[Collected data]
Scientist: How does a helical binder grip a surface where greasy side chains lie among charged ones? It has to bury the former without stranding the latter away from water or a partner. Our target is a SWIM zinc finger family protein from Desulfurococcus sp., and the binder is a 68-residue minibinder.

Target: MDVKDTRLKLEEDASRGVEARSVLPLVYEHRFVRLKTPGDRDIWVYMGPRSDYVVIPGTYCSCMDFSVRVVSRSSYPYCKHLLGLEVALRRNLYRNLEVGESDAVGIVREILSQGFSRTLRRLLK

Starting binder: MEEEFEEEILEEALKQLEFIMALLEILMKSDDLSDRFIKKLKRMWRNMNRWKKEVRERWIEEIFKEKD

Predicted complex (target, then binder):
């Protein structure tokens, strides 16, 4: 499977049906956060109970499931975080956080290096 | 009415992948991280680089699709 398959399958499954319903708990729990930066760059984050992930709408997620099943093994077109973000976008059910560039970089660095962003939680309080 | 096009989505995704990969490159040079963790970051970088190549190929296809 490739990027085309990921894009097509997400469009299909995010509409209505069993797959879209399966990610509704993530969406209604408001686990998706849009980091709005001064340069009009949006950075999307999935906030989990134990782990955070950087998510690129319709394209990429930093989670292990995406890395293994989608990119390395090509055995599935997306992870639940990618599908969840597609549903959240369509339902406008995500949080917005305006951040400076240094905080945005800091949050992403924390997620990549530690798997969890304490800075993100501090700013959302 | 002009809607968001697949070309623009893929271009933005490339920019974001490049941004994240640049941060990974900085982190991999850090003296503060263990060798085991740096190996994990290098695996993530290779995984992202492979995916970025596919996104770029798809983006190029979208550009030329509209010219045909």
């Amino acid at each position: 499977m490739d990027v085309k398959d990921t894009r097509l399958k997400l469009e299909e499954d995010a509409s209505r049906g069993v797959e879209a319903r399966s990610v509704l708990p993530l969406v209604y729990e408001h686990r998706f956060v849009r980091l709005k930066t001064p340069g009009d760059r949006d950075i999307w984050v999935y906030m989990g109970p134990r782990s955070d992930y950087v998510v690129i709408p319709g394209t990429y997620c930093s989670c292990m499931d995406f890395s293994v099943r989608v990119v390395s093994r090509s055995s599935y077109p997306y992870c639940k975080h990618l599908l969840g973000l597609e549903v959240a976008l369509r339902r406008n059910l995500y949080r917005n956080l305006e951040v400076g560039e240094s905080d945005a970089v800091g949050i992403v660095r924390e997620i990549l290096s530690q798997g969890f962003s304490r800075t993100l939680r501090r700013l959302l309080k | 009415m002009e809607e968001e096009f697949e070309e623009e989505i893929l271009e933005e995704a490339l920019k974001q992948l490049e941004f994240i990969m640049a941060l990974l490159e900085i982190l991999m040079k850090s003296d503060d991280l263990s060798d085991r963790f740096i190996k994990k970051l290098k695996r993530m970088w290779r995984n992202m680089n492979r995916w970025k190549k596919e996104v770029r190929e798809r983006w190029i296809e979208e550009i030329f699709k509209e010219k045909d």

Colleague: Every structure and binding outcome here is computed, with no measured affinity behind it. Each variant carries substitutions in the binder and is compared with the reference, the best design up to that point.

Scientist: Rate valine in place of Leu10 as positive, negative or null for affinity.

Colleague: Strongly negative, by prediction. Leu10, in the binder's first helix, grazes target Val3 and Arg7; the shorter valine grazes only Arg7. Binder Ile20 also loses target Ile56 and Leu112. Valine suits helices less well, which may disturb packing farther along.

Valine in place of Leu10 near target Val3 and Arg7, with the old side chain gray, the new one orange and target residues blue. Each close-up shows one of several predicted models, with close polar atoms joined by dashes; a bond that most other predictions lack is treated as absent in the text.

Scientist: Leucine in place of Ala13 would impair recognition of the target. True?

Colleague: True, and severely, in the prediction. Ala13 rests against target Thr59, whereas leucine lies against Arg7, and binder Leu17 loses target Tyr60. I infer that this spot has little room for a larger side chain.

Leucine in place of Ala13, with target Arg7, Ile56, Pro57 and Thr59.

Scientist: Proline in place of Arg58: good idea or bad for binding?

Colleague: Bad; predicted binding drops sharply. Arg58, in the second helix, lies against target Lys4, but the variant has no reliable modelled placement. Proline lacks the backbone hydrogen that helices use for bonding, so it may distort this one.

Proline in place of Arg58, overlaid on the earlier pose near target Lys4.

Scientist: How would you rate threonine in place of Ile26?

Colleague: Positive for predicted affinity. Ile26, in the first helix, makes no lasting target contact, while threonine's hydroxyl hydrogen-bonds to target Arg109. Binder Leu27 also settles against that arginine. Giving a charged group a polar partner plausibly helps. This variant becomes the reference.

#### Problem to solve
Set down the data exactly.

#### Response to the exercise
Scientist: How does a helical binder grip a surface where greasy side chains lie among charged ones? It has to bury the former without stranding the latter away from water or a partner. Our target is a SWIM zinc finger family protein from Desulfurococcus sp., and the binder is a 68-residue minibinder.

Target: MDVKDTRLKLEEDASRGVEARSVLPLVYEHRFVRLKTPGDRDIWVYMGPRSDYVVIPGTYCSCMDFSVRVVSRSSYPYCKHLLGLEVALRRNLYRNLEVGESDAVGIVREILSQGFSRTLRRLLK

Starting binder: MEEEFEEEILEEALKQLEFIMALLEILMKSDDLSDRFIKKLKRMWRNMNRWKKEVRERWIEEIFKEKD

Predicted complex (target, then binder):
């Protein structure tokens, strides 16, 4: 499977049906956060109970499931975080956080290096 | 009415992948991280680089699709 398959399958499954319903708990729990930066760059984050992930709408997620099943093994077109973000976008059910560039970089660095962003939680309080 | 096009989505995704990969490159040079963790970051970088190549190929296809 490739990027085309990921894009097509997400469009299909995010509409209505069993797959879209399966990610509704993530969406209604408001686990998706849009980091709005001064340069009009949006950075999307999935906030989990134990782990955070950087998510690129319709394209990429930093989670292990995406890395293994989608990119390395090509055995599935997306992870639940990618599908969840597609549903959240369509339902406008995500949080917005305006951040400076240094905080945005800091949050992403924390997620990549530690798997969890304490800075993100501090700013959302 | 002009809607968001697949070309623009893929271009933005490339920019974001490049941004994240640049941060990974900085982190991999850090003296503060263990060798085991740096190996994990290098695996993530290779995984992202492979995916970025596919996104770029798809983006190029979208550009030329509209010219045909």
């Amino acid at each position: 499977m490739d990027v085309k398959d990921t894009r097509l399958k997400l469009e299909e499954d995010a509409s209505r049906g069993v797959e879209a319903r399966s990610v509704l708990p993530l969406v209604y729990e408001h686990r998706f956060v849009r980091l709005k930066t001064p340069g009009d760059r949006d950075i999307w984050v999935y906030m989990g109970p134990r782990s955070d992930y950087v998510v690129i709408p319709g394209t990429y997620c930093s989670c292990m499931d995406f890395s293994v099943r989608v990119v390395s093994r090509s055995s599935y077109p997306y992870c639940k975080h990618l599908l969840g973000l597609e549903v959240a976008l369509r339902r406008n059910l995500y949080r917005n956080l305006e951040v400076g560039e240094s905080d945005a970089v800091g949050i992403v660095r924390e997620i990549l290096s530690q798997g969890f962003s304490r800075t993100l939680r501090r700013l959302l309080k | 009415m002009e809607e968001e096009f697949e070309e623009e989505i893929l271009e933005e995704a490339l920019k974001q992948l490049e941004f994240i990969m640049a941060l990974l490159e900085i982190l991999m040079k850090s003296d503060d991280l263990s060798d085991r963790f740096i190996k994990k970051l290098k695996r993530m970088w290779r995984n992202m680089n492979r995916w970025k190549k596919e996104v770029r190929e798809r983006w190029i296809e979208e550009i030329f699709k509209e010219k045909d």

Colleague: Every structure and binding outcome here is computed, with no measured affinity behind it. Each variant carries substitutions in the binder and is compared with the reference, the best design up to that point.

Scientist: Rate valine in place of Leu10 as positive, negative or null for affinity.

Colleague: Strongly negative, by prediction. Leu10, in the binder's first helix, grazes target Val3 and Arg7; the shorter valine grazes only Arg7. Binder Ile20 also loses target Ile56 and Leu112. Valine suits helices less well, which may disturb packing farther along.

Valine in place of Leu10 near target Val3 and Arg7, with the old side chain gray, the new one orange and target residues blue. Each close-up shows one of several predicted models, with close polar atoms joined by dashes; a bond that most other predictions lack is treated as absent in the text.

Scientist: Leucine in place of Ala13 would impair recognition of the target. True?

Colleague: True, and severely, in the prediction. Ala13 rests against target Thr59, whereas leucine lies against Arg7, and binder Leu17 loses target Tyr60. I infer that this spot has little room for a larger side chain.

Leucine in place of Ala13, with target Arg7, Ile56, Pro57 and Thr59.

Scientist: Proline in place of Arg58: good idea or bad for binding?

Colleague: Bad; predicted binding drops sharply. Arg58, in the second helix, lies against target Lys4, but the variant has no reliable modelled placement. Proline lacks the backbone hydrogen that helices use for bonding, so it may distort this one.

Proline in place of Arg58, overlaid on the earlier pose near target Lys4.

Scientist: How would you rate threonine in place of Ile26?

Colleague: Positive for predicted affinity. Ile26, in the first helix, makes no lasting target contact, while threonine's hydroxyl hydrogen-bonds to target Arg109. Binder Leu27 also settles against that arginine. Giving a charged group a polar partner plausibly helps. This variant becomes the reference.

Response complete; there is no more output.